Une autre proposition formulée est la création d’un tribunal spécial pour juger les crimes qui ont été commis en Ukraine. Pourtant, la Cour pénale internationale est bel et bien compétente pour se prononcer, et a effectivement déclaré entamer ses investigations. Certes, pour des raisons techniques sur lesquelles on ne s’étendra pas, elle ne peut se prononcer sur le crime d’agression. Mais elle reste compétente pour juger les responsables (y compris Vladimir Poutine) de crimes de guerre (soit des violations graves du droit de la guerre, comme l’attaque de civils), de crimes contre l’humanité (soit des attaques généralisées ou systématiques contre la population civile), voire de crimes de génocide (si l’on montre qu’un groupe ethnique ou racial a été visé comme tel). Pour des raisons liées à la fois à des pressions et à des moyens financiers limités, la Cour pénale est souvent critiquée pour avoir insuffisamment exercé ses responsabilités au-delà de l’Afrique. Le précédent de l’Ukraine pourrait lui donner l’occasion d’affirmer symboliquement son impartialité tout en ne laissant pas impunis des crimes considérés par beaucoup comme historiques.
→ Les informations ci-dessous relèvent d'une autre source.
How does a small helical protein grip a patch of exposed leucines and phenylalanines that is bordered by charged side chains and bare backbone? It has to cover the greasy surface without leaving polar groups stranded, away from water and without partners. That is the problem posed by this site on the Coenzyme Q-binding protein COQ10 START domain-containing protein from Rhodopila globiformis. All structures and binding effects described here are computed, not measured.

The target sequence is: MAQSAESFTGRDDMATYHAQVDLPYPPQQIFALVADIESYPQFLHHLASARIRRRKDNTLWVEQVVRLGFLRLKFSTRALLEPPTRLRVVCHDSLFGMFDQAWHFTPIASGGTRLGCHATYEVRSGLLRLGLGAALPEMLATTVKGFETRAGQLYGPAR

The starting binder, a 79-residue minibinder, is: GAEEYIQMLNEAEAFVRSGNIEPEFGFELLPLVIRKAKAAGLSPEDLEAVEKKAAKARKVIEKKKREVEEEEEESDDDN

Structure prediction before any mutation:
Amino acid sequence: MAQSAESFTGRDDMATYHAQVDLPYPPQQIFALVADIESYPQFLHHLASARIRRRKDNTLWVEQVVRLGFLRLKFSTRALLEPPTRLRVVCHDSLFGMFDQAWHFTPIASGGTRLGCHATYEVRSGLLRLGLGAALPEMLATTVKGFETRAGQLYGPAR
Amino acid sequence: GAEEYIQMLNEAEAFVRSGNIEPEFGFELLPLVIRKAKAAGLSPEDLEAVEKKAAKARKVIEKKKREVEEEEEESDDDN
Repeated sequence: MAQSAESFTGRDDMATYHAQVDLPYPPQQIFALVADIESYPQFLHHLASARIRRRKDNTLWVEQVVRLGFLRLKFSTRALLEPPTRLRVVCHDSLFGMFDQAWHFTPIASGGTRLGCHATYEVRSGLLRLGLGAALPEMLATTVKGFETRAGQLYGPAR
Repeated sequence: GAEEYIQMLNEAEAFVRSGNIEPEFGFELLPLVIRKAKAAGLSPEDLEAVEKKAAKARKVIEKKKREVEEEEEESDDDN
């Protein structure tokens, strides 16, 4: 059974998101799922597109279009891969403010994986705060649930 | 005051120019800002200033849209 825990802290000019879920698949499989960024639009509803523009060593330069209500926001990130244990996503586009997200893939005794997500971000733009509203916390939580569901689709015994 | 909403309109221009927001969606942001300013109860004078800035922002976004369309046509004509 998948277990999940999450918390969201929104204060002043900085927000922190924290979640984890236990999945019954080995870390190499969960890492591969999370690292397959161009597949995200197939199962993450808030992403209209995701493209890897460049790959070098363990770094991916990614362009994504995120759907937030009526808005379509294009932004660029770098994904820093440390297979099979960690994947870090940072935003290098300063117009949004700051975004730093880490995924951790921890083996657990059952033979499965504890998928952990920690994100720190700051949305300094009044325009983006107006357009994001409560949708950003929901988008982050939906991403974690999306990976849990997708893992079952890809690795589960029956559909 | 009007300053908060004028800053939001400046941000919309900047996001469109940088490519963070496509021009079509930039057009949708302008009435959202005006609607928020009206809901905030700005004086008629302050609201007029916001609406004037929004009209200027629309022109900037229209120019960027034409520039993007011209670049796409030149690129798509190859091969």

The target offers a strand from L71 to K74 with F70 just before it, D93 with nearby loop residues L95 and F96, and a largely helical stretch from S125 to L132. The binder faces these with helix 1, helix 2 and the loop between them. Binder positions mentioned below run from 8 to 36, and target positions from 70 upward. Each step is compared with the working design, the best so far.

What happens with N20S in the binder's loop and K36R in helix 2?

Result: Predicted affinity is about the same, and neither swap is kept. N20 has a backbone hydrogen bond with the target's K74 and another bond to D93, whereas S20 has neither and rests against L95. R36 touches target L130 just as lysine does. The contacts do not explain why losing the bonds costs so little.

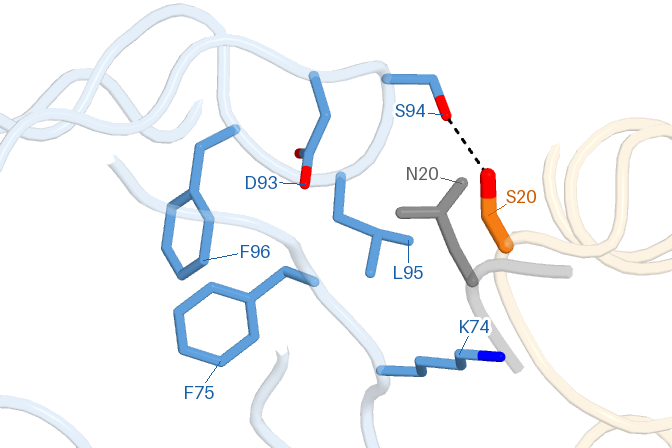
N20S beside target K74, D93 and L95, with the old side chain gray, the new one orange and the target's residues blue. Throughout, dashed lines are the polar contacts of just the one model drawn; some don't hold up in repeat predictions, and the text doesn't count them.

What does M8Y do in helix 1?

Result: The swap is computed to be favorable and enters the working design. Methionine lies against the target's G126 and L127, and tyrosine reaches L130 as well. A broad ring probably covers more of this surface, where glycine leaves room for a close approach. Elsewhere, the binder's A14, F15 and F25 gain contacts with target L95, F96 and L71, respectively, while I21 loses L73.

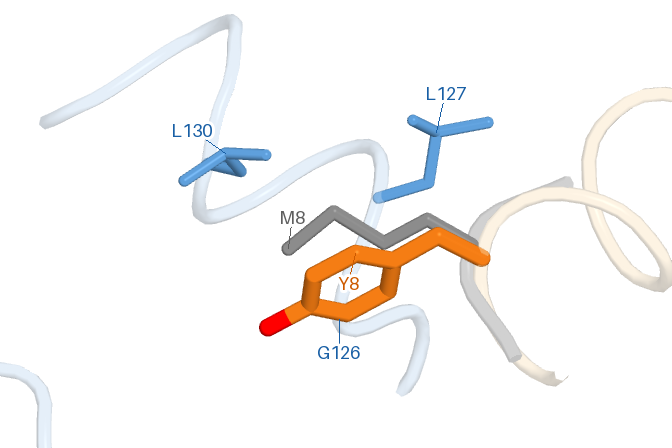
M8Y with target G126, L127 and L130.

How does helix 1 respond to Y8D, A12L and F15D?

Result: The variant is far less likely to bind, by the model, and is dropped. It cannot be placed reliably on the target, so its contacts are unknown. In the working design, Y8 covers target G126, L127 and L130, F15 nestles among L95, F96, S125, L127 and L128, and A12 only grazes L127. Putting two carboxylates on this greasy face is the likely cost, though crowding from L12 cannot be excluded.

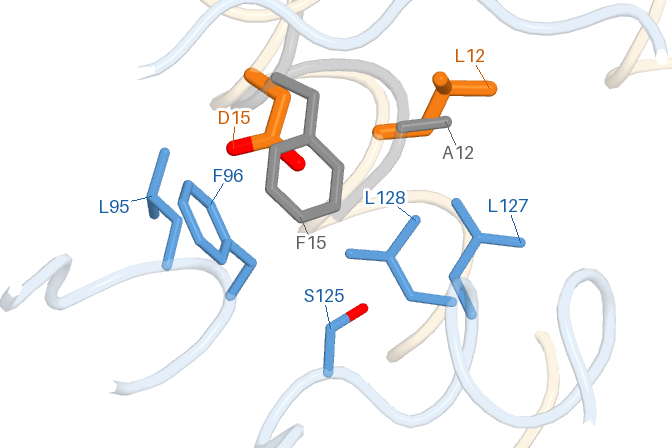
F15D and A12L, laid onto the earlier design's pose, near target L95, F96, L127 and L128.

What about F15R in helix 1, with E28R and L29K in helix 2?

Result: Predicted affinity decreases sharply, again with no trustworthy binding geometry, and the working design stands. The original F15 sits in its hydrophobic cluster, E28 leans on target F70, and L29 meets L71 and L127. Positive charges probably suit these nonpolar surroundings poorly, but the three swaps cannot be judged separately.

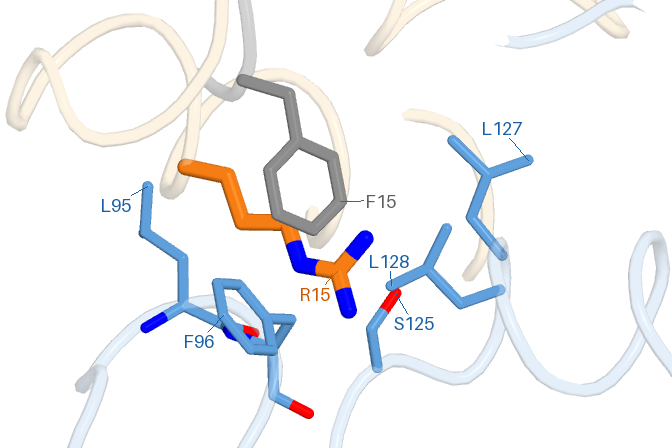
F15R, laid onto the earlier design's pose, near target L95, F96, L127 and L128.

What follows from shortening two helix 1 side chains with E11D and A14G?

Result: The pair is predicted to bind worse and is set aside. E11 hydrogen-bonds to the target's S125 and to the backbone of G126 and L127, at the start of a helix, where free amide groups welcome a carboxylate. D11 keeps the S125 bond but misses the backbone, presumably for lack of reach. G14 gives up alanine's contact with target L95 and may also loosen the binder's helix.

Finalement, il ne faut ni ignorer, ni surinvestir le droit international. En tant que discours dont la légitimité est acceptée par les acteurs de la scène internationale, il peut être mobilisé pour dénoncer les agressions et les crimes. En tant que discours toujours, il ne peut remplacer les choix politiques délicats qui doivent être effectués et assumés, en Ukraine comme ailleurs.